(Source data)
--*--

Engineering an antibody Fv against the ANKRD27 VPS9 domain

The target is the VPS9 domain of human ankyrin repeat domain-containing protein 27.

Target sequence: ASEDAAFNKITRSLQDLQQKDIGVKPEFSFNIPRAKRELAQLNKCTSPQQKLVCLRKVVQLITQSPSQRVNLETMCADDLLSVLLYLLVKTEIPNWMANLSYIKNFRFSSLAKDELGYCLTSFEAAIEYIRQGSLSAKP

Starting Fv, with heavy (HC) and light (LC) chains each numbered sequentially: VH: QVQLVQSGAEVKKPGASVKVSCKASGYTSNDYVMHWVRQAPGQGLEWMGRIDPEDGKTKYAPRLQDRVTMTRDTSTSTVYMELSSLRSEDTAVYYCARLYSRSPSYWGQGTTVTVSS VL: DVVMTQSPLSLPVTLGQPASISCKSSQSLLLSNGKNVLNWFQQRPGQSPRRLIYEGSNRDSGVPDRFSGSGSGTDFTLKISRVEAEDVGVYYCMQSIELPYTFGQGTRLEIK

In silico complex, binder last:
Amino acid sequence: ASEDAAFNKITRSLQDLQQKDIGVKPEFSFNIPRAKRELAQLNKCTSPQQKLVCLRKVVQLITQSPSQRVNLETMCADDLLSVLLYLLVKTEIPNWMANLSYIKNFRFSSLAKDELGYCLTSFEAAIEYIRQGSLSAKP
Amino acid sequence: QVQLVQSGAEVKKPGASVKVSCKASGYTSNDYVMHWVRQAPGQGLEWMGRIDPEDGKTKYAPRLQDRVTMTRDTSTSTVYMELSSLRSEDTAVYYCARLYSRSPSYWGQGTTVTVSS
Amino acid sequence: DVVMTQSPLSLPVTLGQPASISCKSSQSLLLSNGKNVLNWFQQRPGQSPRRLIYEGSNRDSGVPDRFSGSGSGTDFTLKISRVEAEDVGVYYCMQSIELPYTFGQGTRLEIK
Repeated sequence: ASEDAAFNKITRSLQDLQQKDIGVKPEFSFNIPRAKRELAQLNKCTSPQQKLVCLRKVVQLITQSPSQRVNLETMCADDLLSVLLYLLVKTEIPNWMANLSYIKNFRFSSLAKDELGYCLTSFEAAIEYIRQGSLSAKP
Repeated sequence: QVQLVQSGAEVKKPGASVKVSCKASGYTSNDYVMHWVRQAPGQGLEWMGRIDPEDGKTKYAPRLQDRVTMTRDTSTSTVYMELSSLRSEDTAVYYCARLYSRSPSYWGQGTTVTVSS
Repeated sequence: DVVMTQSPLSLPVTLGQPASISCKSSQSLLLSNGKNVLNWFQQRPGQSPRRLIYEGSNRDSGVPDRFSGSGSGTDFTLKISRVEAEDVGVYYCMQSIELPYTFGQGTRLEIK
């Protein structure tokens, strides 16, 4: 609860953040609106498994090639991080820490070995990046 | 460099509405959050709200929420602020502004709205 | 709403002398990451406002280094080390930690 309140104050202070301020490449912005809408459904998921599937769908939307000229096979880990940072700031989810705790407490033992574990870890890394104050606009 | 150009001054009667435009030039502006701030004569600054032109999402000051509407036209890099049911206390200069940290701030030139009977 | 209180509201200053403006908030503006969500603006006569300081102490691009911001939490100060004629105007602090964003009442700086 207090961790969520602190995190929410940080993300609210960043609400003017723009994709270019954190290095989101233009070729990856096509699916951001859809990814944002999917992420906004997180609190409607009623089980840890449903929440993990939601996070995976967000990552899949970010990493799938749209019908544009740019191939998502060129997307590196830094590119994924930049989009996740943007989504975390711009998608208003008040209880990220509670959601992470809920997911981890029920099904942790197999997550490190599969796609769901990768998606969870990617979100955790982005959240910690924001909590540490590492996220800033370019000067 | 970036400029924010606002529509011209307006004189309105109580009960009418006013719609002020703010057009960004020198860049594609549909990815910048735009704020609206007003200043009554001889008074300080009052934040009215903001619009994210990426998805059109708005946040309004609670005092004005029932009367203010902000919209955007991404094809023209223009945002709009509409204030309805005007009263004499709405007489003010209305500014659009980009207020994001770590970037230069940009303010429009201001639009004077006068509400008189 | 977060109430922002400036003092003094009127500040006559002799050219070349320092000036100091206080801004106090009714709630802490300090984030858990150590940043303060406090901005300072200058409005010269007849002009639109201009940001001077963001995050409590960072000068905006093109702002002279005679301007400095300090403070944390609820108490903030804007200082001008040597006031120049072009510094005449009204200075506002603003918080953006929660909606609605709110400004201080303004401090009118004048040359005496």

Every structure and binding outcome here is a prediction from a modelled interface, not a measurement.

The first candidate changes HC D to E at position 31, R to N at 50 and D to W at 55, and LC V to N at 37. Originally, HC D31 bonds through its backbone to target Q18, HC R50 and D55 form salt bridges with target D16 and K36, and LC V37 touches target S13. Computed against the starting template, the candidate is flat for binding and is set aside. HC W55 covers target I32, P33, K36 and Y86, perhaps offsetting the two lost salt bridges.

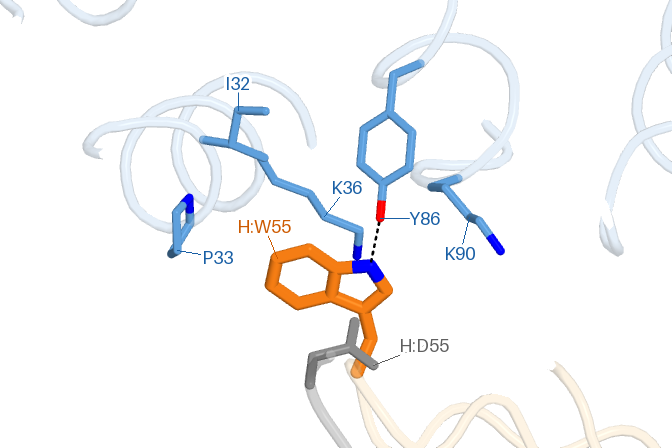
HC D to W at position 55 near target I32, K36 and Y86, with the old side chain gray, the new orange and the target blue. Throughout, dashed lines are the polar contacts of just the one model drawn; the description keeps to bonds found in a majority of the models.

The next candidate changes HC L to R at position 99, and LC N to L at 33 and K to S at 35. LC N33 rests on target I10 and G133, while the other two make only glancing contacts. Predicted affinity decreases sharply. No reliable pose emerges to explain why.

--*--

◆ What is being asked: Exactly as written, restate all of the data, leaving out the images.

◆ Result of this exercise:
Engineering an antibody Fv against the ANKRD27 VPS9 domain

The target is the VPS9 domain of human ankyrin repeat domain-containing protein 27.

Target sequence: ASEDAAFNKITRSLQDLQQKDIGVKPEFSFNIPRAKRELAQLNKCTSPQQKLVCLRKVVQLITQSPSQRVNLETMCADDLLSVLLYLLVKTEIPNWMANLSYIKNFRFSSLAKDELGYCLTSFEAAIEYIRQGSLSAKP

Starting Fv, with heavy (HC) and light (LC) chains each numbered sequentially: VH: QVQLVQSGAEVKKPGASVKVSCKASGYTSNDYVMHWVRQAPGQGLEWMGRIDPEDGKTKYAPRLQDRVTMTRDTSTSTVYMELSSLRSEDTAVYYCARLYSRSPSYWGQGTTVTVSS VL: DVVMTQSPLSLPVTLGQPASISCKSSQSLLLSNGKNVLNWFQQRPGQSPRRLIYEGSNRDSGVPDRFSGSGSGTDFTLKISRVEAEDVGVYYCMQSIELPYTFGQGTRLEIK

In silico complex, binder last:
Amino acid sequence: ASEDAAFNKITRSLQDLQQKDIGVKPEFSFNIPRAKRELAQLNKCTSPQQKLVCLRKVVQLITQSPSQRVNLETMCADDLLSVLLYLLVKTEIPNWMANLSYIKNFRFSSLAKDELGYCLTSFEAAIEYIRQGSLSAKP
Amino acid sequence: QVQLVQSGAEVKKPGASVKVSCKASGYTSNDYVMHWVRQAPGQGLEWMGRIDPEDGKTKYAPRLQDRVTMTRDTSTSTVYMELSSLRSEDTAVYYCARLYSRSPSYWGQGTTVTVSS
Amino acid sequence: DVVMTQSPLSLPVTLGQPASISCKSSQSLLLSNGKNVLNWFQQRPGQSPRRLIYEGSNRDSGVPDRFSGSGSGTDFTLKISRVEAEDVGVYYCMQSIELPYTFGQGTRLEIK
Repeated sequence: ASEDAAFNKITRSLQDLQQKDIGVKPEFSFNIPRAKRELAQLNKCTSPQQKLVCLRKVVQLITQSPSQRVNLETMCADDLLSVLLYLLVKTEIPNWMANLSYIKNFRFSSLAKDELGYCLTSFEAAIEYIRQGSLSAKP
Repeated sequence: QVQLVQSGAEVKKPGASVKVSCKASGYTSNDYVMHWVRQAPGQGLEWMGRIDPEDGKTKYAPRLQDRVTMTRDTSTSTVYMELSSLRSEDTAVYYCARLYSRSPSYWGQGTTVTVSS
Repeated sequence: DVVMTQSPLSLPVTLGQPASISCKSSQSLLLSNGKNVLNWFQQRPGQSPRRLIYEGSNRDSGVPDRFSGSGSGTDFTLKISRVEAEDVGVYYCMQSIELPYTFGQGTRLEIK
């Protein structure tokens, strides 16, 4: 609860953040609106498994090639991080820490070995990046 | 460099509405959050709200929420602020502004709205 | 709403002398990451406002280094080390930690 309140104050202070301020490449912005809408459904998921599937769908939307000229096979880990940072700031989810705790407490033992574990870890890394104050606009 | 150009001054009667435009030039502006701030004569600054032109999402000051509407036209890099049911206390200069940290701030030139009977 | 209180509201200053403006908030503006969500603006006569300081102490691009911001939490100060004629105007602090964003009442700086 207090961790969520602190995190929410940080993300609210960043609400003017723009994709270019954190290095989101233009070729990856096509699916951001859809990814944002999917992420906004997180609190409607009623089980840890449903929440993990939601996070995976967000990552899949970010990493799938749209019908544009740019191939998502060129997307590196830094590119994924930049989009996740943007989504975390711009998608208003008040209880990220509670959601992470809920997911981890029920099904942790197999997550490190599969796609769901990768998606969870990617979100955790982005959240910690924001909590540490590492996220800033370019000067 | 970036400029924010606002529509011209307006004189309105109580009960009418006013719609002020703010057009960004020198860049594609549909990815910048735009704020609206007003200043009554001889008074300080009052934040009215903001619009994210990426998805059109708005946040309004609670005092004005029932009367203010902000919209955007991404094809023209223009945002709009509409204030309805005007009263004499709405007489003010209305500014659009980009207020994001770590970037230069940009303010429009201001639009004077006068509400008189 | 977060109430922002400036003092003094009127500040006559002799050219070349320092000036100091206080801004106090009714709630802490300090984030858990150590940043303060406090901005300072200058409005010269007849002009639109201009940001001077963001995050409590960072000068905006093109702002002279005679301007400095300090403070944390609820108490903030804007200082001008040597006031120049072009510094005449009204200075506002603003918080953006929660909606609605709110400004201080303004401090009118004048040359005496």

Every structure and binding outcome here is a prediction from a modelled interface, not a measurement.

The first candidate changes HC D to E at position 31, R to N at 50 and D to W at 55, and LC V to N at 37. Originally, HC D31 bonds through its backbone to target Q18, HC R50 and D55 form salt bridges with target D16 and K36, and LC V37 touches target S13. Computed against the starting template, the candidate is flat for binding and is set aside. HC W55 covers target I32, P33, K36 and Y86, perhaps offsetting the two lost salt bridges.

HC D to W at position 55 near target I32, K36 and Y86, with the old side chain gray, the new orange and the target blue. Throughout, dashed lines are the polar contacts of just the one model drawn; the description keeps to bonds found in a majority of the models.

The next candidate changes HC L to R at position 99, and LC N to L at 33 and K to S at 35. LC N33 rests on target I10 and G133, while the other two make only glancing contacts. Predicted affinity decreases sharply. No reliable pose emerges to explain why.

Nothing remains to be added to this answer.